Leumi shares were down 0.7% at 13.74 shekels in late trading on the Tel Aviv Stock Exchange.
Leumi had planned to make as many as 1,500 job cuts over the next three years, but accounting issues have forced it to settle for now at the 700 agreed on yesterday.
Nevertheless, the current round of layoffs will enable Leumi to take advantage of the offer to banks by Hedva Ber, Bank of Israel’s supervisor of banks, to banks to ease their capital adequacy requirements as a measure of a bank’s financial strength – if they act to cut costs.
Ber ordered Israel’s banks last December to improve their cost structure, which is conventionally measured as costs-to-operating revenues and promised to ease capital adequacy ratios for the banks that undertake the most aggressive streamlining efforts. Israeli banking costs are too high relative to banks in other countries belonging to the Organization for Economic Cooperation and Development (OECD) – an average of 70.2% in the years 2012-14 versus just 60% for OECD banks.

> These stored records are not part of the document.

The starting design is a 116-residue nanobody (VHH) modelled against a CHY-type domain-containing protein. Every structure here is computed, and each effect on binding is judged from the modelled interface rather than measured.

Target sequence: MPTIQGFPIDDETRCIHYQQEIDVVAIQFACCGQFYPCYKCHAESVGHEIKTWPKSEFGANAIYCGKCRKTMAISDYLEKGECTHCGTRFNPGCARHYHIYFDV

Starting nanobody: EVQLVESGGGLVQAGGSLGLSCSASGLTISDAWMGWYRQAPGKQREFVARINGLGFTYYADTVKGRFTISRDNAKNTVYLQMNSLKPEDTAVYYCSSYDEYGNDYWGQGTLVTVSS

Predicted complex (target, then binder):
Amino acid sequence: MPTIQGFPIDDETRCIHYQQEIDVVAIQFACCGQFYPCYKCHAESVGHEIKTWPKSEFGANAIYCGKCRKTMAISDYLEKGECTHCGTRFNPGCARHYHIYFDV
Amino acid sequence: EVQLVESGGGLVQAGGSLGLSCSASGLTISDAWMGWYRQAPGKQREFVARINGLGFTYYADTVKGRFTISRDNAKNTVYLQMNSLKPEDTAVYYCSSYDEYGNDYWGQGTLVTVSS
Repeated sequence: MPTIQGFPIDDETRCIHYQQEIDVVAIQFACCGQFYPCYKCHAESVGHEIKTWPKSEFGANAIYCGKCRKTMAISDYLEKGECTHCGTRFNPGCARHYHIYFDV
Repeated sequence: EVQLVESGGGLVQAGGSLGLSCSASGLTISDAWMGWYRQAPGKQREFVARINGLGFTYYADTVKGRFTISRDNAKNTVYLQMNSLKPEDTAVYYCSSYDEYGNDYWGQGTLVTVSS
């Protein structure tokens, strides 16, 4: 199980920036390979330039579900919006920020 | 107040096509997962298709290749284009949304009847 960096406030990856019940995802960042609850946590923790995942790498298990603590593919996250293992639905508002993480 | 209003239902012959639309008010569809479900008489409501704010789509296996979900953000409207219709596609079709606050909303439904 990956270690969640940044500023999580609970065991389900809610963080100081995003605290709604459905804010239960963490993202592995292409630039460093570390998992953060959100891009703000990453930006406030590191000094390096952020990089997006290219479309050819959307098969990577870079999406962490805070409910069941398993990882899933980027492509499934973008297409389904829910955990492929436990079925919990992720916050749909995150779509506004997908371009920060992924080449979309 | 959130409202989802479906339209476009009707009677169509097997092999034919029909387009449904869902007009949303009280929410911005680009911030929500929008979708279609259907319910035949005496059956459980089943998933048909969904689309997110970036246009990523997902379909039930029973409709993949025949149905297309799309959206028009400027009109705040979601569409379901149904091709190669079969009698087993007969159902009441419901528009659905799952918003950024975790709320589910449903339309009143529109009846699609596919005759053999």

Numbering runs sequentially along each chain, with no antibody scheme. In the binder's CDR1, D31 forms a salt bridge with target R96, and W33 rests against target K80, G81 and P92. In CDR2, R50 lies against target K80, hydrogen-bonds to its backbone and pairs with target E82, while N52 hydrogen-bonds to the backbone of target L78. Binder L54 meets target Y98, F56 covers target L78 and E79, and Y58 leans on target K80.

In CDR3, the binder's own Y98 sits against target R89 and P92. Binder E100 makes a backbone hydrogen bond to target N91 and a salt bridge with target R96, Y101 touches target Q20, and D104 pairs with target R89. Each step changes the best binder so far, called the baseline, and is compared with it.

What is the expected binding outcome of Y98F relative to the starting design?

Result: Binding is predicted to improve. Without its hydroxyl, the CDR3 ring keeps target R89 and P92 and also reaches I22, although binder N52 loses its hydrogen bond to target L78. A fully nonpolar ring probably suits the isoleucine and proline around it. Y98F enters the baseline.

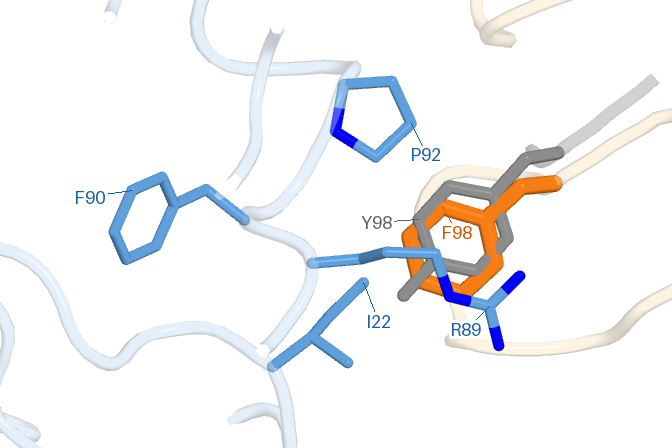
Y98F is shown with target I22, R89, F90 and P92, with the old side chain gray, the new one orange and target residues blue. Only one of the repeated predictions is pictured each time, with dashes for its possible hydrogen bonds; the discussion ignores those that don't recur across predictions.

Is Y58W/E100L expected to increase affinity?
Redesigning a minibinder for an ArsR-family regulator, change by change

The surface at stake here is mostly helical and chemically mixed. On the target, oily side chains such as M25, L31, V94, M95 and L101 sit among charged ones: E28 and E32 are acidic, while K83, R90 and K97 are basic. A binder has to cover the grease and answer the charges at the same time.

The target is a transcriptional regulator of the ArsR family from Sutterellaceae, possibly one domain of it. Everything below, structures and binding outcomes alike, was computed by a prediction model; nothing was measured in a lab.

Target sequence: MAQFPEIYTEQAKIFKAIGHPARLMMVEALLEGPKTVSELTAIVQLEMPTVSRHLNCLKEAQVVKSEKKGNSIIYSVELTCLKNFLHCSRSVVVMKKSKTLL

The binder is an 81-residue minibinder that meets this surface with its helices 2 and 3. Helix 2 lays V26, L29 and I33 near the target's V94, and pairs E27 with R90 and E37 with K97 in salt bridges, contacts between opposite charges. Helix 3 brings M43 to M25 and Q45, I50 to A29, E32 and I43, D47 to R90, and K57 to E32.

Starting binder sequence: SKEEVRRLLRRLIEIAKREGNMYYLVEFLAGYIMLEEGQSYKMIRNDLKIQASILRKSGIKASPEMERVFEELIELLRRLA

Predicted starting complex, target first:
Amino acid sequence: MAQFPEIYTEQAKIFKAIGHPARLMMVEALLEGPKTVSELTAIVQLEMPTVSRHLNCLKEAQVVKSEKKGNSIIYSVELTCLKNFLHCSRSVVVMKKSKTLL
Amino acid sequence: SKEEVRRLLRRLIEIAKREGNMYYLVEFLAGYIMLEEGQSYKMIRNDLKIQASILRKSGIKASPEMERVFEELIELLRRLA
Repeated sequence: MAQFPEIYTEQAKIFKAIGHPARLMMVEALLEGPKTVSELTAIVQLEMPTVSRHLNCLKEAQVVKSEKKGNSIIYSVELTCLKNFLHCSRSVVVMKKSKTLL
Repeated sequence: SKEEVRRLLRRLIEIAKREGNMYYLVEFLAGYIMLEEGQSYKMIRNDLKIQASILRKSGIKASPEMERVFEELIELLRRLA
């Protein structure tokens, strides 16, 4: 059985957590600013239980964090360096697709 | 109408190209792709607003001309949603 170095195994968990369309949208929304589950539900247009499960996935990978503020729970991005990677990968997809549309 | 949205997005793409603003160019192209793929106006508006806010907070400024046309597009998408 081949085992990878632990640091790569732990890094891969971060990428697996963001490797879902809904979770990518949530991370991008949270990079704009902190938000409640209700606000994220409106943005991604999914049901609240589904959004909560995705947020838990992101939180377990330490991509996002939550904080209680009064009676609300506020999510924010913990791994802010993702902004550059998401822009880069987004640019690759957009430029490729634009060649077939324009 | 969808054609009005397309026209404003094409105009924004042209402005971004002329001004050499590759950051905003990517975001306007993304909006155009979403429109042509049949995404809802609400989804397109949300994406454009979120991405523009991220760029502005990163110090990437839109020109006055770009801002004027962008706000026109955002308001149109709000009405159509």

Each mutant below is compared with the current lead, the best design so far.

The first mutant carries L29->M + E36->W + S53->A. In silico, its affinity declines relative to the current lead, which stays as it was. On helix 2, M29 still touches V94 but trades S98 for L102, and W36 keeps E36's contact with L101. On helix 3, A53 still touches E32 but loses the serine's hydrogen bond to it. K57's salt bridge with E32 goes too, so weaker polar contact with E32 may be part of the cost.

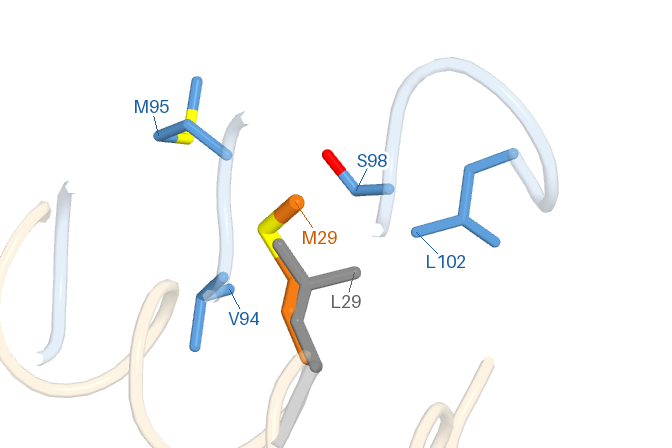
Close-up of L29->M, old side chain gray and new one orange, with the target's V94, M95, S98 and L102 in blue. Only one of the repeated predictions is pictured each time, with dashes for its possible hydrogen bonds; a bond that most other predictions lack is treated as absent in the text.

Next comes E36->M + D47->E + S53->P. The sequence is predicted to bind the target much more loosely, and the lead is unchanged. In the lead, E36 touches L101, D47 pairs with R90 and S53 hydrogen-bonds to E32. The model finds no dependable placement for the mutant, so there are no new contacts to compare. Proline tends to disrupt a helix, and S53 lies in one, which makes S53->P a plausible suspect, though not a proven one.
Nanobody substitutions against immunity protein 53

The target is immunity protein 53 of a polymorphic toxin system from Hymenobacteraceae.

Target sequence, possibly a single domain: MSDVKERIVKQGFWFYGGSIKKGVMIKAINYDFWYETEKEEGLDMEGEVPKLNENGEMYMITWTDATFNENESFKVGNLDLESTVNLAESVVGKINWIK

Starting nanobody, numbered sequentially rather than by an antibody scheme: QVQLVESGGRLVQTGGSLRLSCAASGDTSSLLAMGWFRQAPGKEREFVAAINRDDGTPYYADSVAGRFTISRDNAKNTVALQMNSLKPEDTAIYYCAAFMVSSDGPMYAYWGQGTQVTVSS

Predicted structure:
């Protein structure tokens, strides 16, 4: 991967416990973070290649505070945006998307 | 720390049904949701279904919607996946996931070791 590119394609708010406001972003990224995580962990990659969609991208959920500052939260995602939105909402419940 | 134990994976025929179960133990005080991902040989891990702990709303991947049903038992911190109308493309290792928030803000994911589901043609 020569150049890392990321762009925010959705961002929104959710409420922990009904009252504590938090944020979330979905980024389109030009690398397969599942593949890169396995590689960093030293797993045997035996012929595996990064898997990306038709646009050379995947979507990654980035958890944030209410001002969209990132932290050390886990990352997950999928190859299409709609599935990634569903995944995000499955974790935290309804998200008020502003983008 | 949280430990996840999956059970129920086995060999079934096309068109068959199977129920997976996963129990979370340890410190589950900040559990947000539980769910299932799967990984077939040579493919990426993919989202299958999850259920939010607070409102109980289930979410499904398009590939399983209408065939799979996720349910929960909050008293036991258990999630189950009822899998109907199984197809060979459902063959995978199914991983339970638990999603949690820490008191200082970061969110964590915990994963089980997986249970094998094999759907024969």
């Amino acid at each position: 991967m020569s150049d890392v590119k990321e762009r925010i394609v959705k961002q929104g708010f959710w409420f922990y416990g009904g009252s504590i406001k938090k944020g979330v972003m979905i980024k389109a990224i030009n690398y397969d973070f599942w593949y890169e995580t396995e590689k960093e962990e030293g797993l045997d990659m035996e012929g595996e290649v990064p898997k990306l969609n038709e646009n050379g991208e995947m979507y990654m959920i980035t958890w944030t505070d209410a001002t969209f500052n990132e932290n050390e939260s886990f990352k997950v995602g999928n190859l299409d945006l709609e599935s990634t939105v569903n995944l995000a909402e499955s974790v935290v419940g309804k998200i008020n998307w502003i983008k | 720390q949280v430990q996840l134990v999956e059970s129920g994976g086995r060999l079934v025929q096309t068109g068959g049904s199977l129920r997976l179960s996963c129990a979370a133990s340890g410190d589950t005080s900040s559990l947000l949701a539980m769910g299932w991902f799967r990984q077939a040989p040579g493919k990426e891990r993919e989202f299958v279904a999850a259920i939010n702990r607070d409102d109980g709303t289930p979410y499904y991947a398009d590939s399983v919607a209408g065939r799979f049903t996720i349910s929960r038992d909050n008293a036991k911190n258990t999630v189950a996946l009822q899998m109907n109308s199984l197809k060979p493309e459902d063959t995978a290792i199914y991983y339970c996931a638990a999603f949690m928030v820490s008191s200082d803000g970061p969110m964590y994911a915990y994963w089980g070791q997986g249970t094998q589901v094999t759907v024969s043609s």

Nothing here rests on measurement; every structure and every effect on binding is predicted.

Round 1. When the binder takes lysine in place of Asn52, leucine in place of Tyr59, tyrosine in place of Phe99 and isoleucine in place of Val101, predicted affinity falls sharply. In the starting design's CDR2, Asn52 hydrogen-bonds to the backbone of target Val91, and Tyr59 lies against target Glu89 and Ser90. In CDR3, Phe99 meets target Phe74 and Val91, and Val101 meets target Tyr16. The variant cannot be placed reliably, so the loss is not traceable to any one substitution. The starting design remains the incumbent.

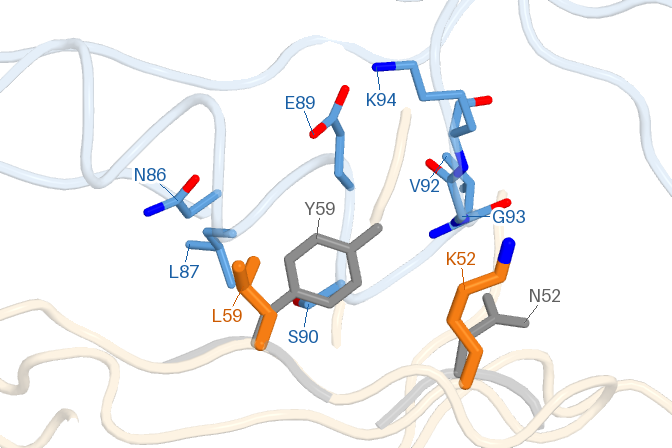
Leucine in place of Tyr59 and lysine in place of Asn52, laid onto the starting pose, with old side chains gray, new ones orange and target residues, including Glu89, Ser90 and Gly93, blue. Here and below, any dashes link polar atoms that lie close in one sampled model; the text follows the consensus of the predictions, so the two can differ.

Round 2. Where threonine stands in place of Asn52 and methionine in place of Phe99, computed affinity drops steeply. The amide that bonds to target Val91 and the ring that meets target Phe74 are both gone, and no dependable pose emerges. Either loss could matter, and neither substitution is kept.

In Leumi’s case, it will be able to enjoy relief from the capital adequacy requirement by the 550 million-shekel cost of the program over five years. The easier requirement means the bank should be able to step up lending, Leumi said.
Leumi’s core Tier 1 capital-to-risk-weighted-assets ratio in Basel III terms rose to 9.96% at the end of March from 9.58% at the end of 2015. The bank must meet a minimum ratio of 10.3 percent by the start of 2017.
Leumi said that next year it will examine the success of the program and depending on the results, it could expand it.